*YOUR TASK*:
The lines below, from the one holding "Client: Each candidate" through the one holding "Position of p.Tyr109Lys", are to be restated word for word, with all images left out.

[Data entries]
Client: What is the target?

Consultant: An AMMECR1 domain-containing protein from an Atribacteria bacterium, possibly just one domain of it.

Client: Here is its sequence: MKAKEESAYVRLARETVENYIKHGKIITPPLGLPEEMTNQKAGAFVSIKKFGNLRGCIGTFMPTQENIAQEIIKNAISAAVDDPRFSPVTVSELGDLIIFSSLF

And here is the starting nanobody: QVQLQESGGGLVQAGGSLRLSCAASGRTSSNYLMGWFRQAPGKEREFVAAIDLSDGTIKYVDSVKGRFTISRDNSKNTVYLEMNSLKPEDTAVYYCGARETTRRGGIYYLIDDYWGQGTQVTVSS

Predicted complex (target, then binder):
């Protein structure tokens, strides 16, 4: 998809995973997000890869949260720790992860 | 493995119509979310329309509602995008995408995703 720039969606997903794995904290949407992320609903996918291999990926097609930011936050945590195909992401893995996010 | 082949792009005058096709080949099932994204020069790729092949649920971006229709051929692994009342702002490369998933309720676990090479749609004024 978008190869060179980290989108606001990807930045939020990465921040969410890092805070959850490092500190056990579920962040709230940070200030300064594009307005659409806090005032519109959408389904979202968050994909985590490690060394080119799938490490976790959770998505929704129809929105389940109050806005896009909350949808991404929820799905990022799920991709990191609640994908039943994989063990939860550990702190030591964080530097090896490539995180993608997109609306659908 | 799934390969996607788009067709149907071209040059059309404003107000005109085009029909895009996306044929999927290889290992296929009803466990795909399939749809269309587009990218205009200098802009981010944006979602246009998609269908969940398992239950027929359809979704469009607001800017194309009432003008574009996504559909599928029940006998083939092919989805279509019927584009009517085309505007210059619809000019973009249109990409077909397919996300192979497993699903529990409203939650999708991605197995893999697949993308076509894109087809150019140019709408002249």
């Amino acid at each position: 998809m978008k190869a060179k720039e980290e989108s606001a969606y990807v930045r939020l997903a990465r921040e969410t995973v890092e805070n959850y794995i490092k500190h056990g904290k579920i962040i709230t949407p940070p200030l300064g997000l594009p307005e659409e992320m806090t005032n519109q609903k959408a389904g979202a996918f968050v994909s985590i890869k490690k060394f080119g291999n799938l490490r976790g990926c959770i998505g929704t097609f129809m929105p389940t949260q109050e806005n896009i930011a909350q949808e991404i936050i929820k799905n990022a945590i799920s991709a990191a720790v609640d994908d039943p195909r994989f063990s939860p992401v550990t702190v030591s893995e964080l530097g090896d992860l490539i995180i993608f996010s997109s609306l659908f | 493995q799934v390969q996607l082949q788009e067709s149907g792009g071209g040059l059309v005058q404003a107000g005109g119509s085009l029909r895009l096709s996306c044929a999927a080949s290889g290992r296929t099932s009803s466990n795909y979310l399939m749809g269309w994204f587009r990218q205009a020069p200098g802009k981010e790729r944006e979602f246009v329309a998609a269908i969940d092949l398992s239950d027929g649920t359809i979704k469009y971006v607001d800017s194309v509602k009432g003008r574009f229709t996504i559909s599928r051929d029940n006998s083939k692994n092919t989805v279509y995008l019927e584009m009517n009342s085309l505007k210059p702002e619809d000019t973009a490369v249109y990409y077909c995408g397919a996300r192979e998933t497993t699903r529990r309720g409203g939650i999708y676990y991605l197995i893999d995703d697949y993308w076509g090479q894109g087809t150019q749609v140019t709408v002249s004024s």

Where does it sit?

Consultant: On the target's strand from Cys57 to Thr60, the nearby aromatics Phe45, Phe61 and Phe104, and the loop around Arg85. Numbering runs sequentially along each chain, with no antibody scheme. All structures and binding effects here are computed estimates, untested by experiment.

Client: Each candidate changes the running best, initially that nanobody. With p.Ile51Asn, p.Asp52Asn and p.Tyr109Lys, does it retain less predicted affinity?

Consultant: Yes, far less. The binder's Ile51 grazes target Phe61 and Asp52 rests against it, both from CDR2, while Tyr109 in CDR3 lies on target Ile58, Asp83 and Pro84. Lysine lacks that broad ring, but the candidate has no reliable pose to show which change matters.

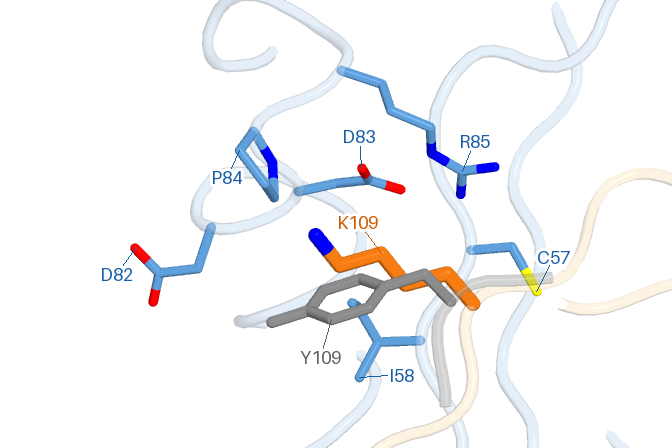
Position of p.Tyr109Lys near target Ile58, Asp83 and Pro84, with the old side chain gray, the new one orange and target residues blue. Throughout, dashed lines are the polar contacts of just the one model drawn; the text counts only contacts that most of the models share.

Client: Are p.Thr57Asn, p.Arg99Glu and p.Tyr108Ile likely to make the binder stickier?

*WRITTEN ANSWER*:
Client: Each candidate changes the running best, initially that nanobody. With p.Ile51Asn, p.Asp52Asn and p.Tyr109Lys, does it retain less predicted affinity?

Consultant: Yes, far less. The binder's Ile51 grazes target Phe61 and Asp52 rests against it, both from CDR2, while Tyr109 in CDR3 lies on target Ile58, Asp83 and Pro84. Lysine lacks that broad ring, but the candidate has no reliable pose to show which change matters.

Position of p.Tyr109Lys near target Ile58, Asp83 and Pro84, with the old side chain gray, the new one orange and target residues blue. Throughout, dashed lines are the polar contacts of just the one model drawn; the text counts only contacts that most of the models share.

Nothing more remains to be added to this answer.